Hydraulic Power Unit (HPU) is one of the critical subsystems of a Subsea Production Control System (SPCS). HPU is designed to supply clean and regulated control fluid to remotely operate subsea valves. Failures of HPU can potentially lead to loss of control of subsea valves which are often designed to fail-safe. This automatic production shutdown disrupts normal operation with significant downtime cost. Therefore, optimising HPU's performance is critical to maximising production availability. Modelling System Failures (MSF) is a quantitative maintenance optimisation technique. It aims at determining optimum maintenance requirements by investigating equipment failure patterns. MSF helps select the most efficient and cost-effective maintenance strategy. Failure and maintenance data are collected then analysed. MSF permits the creation and simulation of a system's model to set optimum maintenance tasks.

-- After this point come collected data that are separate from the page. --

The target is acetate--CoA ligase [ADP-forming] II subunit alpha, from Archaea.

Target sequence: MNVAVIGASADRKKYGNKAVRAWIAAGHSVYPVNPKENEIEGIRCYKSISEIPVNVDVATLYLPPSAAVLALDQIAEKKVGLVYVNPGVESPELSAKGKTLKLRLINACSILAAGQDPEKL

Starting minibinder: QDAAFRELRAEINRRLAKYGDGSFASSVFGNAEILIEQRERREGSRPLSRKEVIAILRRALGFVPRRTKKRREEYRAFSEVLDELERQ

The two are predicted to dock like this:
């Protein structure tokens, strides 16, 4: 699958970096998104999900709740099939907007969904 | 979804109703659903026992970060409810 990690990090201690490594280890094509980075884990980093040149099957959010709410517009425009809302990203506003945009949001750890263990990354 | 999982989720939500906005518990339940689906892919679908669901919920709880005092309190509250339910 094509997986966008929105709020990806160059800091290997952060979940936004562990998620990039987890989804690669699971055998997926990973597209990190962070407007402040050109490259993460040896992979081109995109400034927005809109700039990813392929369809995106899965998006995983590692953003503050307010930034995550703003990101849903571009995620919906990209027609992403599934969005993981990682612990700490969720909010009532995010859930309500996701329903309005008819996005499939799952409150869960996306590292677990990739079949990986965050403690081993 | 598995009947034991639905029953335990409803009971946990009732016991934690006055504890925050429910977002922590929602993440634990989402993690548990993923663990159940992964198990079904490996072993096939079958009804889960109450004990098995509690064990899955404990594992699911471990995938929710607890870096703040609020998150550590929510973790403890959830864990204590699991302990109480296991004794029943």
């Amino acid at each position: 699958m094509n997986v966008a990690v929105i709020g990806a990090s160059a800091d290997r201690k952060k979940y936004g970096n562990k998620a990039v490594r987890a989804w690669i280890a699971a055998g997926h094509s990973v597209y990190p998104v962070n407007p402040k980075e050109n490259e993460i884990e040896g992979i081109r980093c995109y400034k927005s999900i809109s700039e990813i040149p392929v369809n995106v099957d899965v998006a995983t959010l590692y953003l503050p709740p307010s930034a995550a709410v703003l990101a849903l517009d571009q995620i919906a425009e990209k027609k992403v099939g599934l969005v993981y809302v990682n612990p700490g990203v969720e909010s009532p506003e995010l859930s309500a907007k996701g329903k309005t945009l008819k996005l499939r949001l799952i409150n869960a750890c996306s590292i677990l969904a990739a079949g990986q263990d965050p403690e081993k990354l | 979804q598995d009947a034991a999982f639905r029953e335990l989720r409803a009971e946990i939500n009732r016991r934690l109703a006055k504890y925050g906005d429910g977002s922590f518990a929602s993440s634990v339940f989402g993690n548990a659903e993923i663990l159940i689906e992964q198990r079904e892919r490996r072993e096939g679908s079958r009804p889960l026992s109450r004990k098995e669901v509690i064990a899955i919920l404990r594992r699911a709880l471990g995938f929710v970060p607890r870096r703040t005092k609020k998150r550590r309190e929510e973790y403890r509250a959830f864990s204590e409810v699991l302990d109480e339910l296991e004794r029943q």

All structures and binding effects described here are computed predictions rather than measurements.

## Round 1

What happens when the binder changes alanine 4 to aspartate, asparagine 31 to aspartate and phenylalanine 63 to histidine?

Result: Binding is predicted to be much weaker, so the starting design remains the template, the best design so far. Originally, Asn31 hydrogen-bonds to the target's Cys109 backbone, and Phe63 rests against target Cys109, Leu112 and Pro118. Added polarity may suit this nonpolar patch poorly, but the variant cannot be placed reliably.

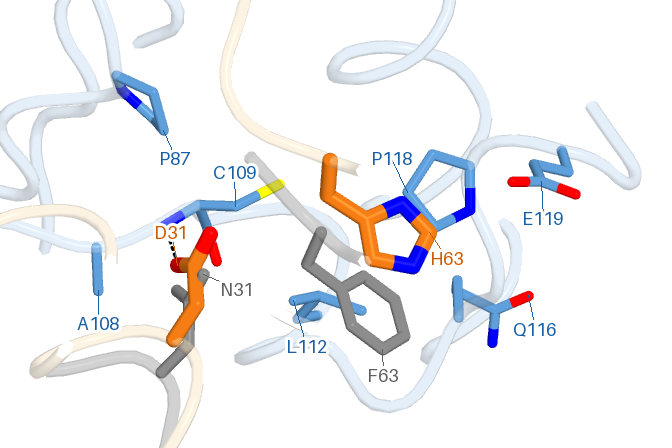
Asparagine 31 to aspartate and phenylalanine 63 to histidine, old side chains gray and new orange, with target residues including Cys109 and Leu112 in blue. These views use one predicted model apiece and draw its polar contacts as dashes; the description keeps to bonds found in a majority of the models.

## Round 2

A typical HPU was analysed using MSF methodology. Generic failure rates of HPU components were extracted from the Offshore and Onshore Reliability Data (OREDA) Handbook. HPU Reliability, Availability and Maintainability (RAM) model was designed using ReliaSoft software packages. The designed model was simulated over a period of 25 years design life of a typical HPU. Appropriate maintenance tasks were determined based on the failure characteristics of the HPU. Mean Availability increased from 97.01% to 99.56%. System uptime increased from 24.25 years (212,441.61 hours) to 24.89 years (218,036.81 hrs) and downtime decreased from 0.75 years (6,558.39 hours) to 0.11 years (963.19 hrs).